(DATASET CONTENT begins)

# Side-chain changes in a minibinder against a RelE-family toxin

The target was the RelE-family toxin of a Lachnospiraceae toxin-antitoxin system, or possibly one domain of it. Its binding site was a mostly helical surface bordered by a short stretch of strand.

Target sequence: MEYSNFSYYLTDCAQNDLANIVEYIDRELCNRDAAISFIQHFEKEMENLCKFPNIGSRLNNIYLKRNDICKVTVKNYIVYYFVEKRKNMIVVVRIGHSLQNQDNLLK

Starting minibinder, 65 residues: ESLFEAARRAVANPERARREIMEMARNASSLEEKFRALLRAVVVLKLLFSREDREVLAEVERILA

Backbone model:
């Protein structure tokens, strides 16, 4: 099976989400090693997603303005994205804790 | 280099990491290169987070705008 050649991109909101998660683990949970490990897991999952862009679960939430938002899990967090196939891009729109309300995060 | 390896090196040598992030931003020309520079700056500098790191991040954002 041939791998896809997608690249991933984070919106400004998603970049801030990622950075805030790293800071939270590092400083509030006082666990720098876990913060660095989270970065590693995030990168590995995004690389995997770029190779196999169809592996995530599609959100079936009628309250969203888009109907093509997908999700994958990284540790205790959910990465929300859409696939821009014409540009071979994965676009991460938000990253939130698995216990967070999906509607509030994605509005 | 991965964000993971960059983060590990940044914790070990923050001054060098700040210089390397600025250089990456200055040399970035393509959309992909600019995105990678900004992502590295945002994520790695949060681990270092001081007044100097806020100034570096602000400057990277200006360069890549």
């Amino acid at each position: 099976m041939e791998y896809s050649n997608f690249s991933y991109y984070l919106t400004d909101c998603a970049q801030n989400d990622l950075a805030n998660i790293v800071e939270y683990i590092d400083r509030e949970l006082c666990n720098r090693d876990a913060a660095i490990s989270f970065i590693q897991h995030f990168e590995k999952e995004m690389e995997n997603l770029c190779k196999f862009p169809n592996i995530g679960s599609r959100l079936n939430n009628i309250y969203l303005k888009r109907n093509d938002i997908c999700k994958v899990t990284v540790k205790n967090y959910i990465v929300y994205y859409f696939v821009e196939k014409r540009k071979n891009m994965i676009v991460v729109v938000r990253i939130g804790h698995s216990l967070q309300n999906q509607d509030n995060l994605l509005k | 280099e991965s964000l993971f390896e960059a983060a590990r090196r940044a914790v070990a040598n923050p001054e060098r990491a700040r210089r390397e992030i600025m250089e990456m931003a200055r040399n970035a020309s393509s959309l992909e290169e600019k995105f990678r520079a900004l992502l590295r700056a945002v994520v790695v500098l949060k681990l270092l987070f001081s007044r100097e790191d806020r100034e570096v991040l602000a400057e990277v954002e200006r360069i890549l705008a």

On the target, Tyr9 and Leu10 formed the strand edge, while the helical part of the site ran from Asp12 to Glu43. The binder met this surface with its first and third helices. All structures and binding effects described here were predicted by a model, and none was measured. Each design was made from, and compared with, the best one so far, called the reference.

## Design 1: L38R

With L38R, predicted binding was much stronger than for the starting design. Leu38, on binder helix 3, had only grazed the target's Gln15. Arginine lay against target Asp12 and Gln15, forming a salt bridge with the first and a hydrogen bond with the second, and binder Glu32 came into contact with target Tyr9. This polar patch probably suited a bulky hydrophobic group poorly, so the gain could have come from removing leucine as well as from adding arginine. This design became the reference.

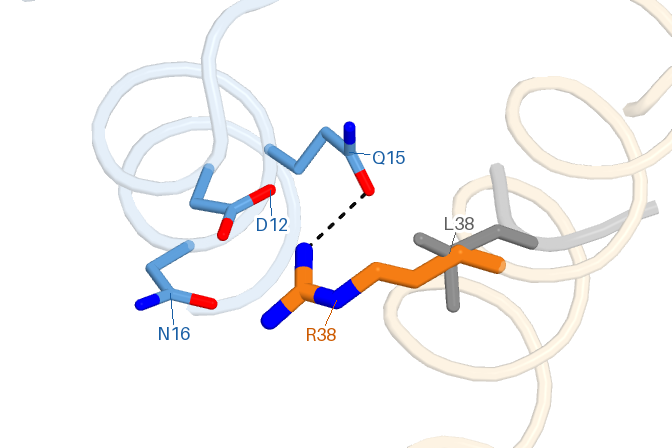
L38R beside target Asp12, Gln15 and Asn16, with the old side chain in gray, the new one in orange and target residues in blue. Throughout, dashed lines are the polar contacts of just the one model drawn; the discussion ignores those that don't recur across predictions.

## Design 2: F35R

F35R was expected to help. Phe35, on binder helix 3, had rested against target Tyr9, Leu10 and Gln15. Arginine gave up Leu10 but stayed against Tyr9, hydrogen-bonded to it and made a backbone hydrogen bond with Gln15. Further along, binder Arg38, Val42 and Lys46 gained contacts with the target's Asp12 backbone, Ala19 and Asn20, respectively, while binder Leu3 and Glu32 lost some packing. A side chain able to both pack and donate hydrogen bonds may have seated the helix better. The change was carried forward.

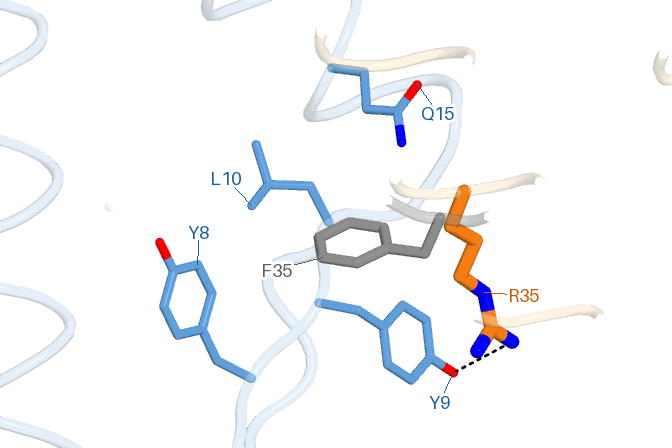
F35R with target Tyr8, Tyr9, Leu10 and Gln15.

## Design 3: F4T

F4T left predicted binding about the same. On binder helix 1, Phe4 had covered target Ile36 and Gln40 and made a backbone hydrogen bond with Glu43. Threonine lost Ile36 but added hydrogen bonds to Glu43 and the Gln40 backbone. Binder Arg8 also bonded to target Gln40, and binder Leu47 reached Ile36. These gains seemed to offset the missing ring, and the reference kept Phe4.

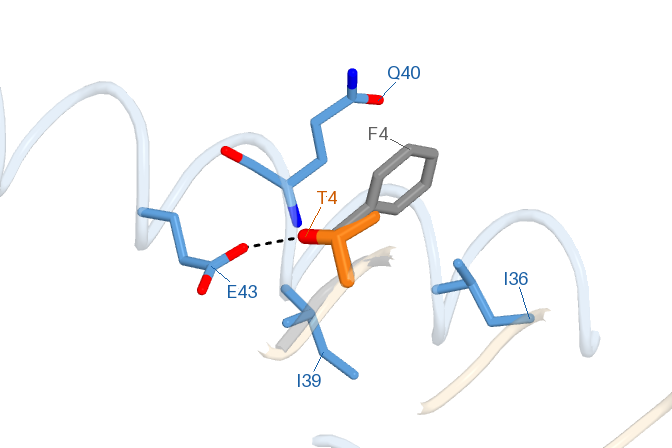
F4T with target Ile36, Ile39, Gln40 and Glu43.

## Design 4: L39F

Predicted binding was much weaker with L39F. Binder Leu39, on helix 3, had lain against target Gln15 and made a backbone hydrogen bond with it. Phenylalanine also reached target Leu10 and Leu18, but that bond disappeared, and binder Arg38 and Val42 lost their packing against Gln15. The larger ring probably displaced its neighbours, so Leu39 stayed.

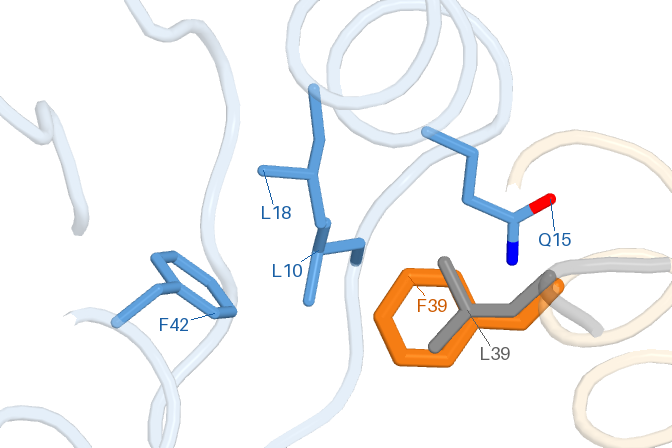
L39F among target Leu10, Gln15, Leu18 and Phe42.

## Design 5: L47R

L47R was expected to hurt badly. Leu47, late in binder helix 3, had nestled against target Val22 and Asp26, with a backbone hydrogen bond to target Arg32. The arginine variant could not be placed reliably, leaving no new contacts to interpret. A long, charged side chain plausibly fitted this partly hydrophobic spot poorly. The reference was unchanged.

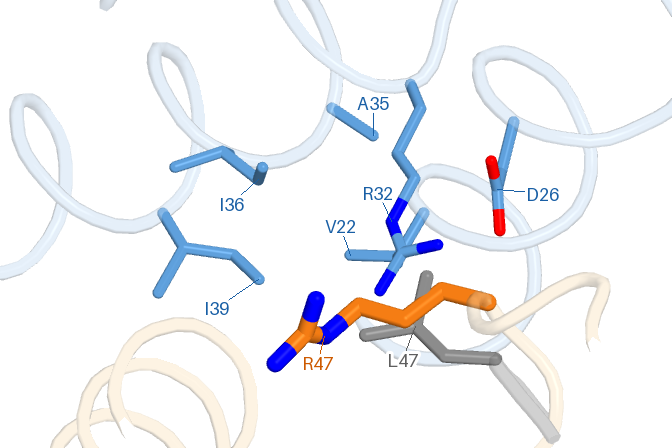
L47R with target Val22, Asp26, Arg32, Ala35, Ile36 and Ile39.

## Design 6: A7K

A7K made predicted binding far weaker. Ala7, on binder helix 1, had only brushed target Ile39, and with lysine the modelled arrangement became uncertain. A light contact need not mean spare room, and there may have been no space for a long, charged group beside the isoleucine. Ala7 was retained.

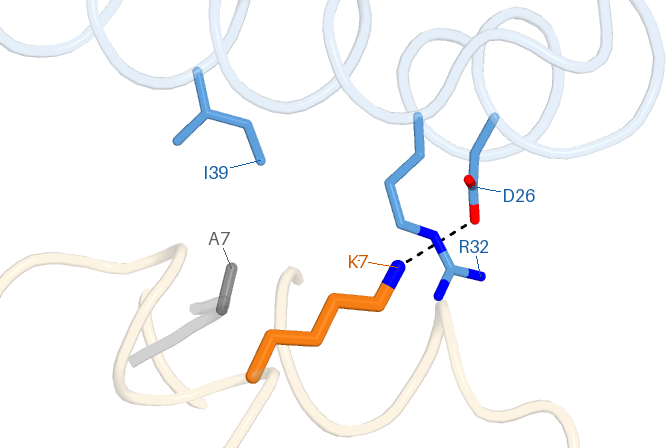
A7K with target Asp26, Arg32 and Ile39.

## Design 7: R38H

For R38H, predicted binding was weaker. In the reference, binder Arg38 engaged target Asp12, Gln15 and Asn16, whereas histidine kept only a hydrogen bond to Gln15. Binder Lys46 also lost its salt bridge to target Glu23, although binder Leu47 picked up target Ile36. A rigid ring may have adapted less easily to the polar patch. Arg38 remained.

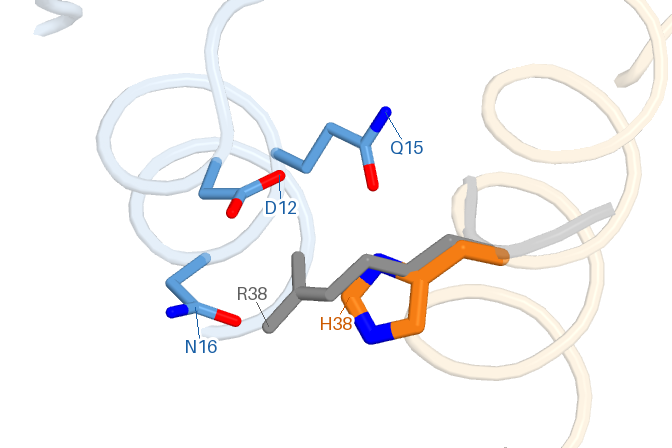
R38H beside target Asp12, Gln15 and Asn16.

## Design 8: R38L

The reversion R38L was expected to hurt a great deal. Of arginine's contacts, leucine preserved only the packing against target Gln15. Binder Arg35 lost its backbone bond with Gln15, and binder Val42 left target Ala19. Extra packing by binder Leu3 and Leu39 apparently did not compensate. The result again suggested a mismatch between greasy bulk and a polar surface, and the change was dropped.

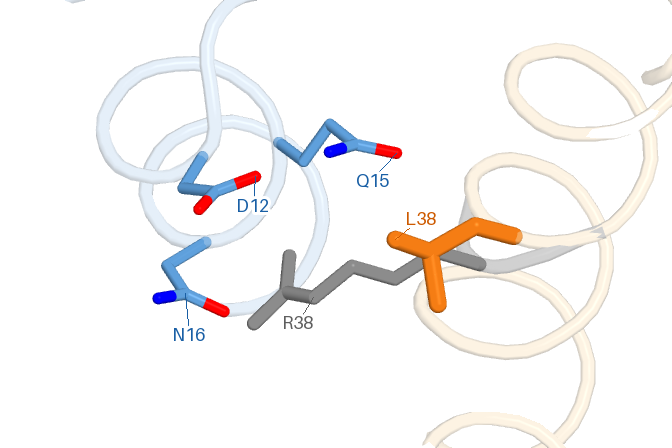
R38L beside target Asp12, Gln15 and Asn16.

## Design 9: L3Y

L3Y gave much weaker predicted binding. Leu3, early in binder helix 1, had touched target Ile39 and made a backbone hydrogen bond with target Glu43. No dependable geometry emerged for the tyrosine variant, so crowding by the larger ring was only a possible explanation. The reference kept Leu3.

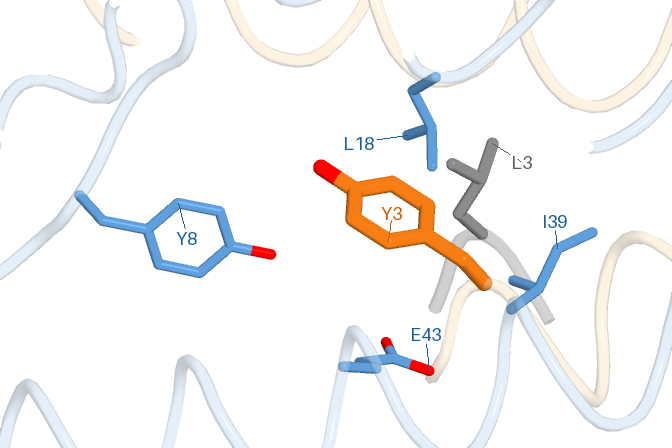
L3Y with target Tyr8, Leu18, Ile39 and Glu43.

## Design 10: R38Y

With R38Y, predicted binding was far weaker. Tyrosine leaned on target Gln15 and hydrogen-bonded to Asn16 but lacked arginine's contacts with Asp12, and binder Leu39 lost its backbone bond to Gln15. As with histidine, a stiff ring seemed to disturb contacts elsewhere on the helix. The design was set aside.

(DATASET CONTENT ends)

# WHAT TO PRODUCE
In the listing, find each line with the string "RelE" and copy it.

# YOUR RESPONSE
# Side-chain changes in a minibinder against a RelE-family toxin
The target was the RelE-family toxin of a Lachnospiraceae toxin-antitoxin system, or possibly one domain of it. Its binding site was a mostly helical surface bordered by a short stretch of strand.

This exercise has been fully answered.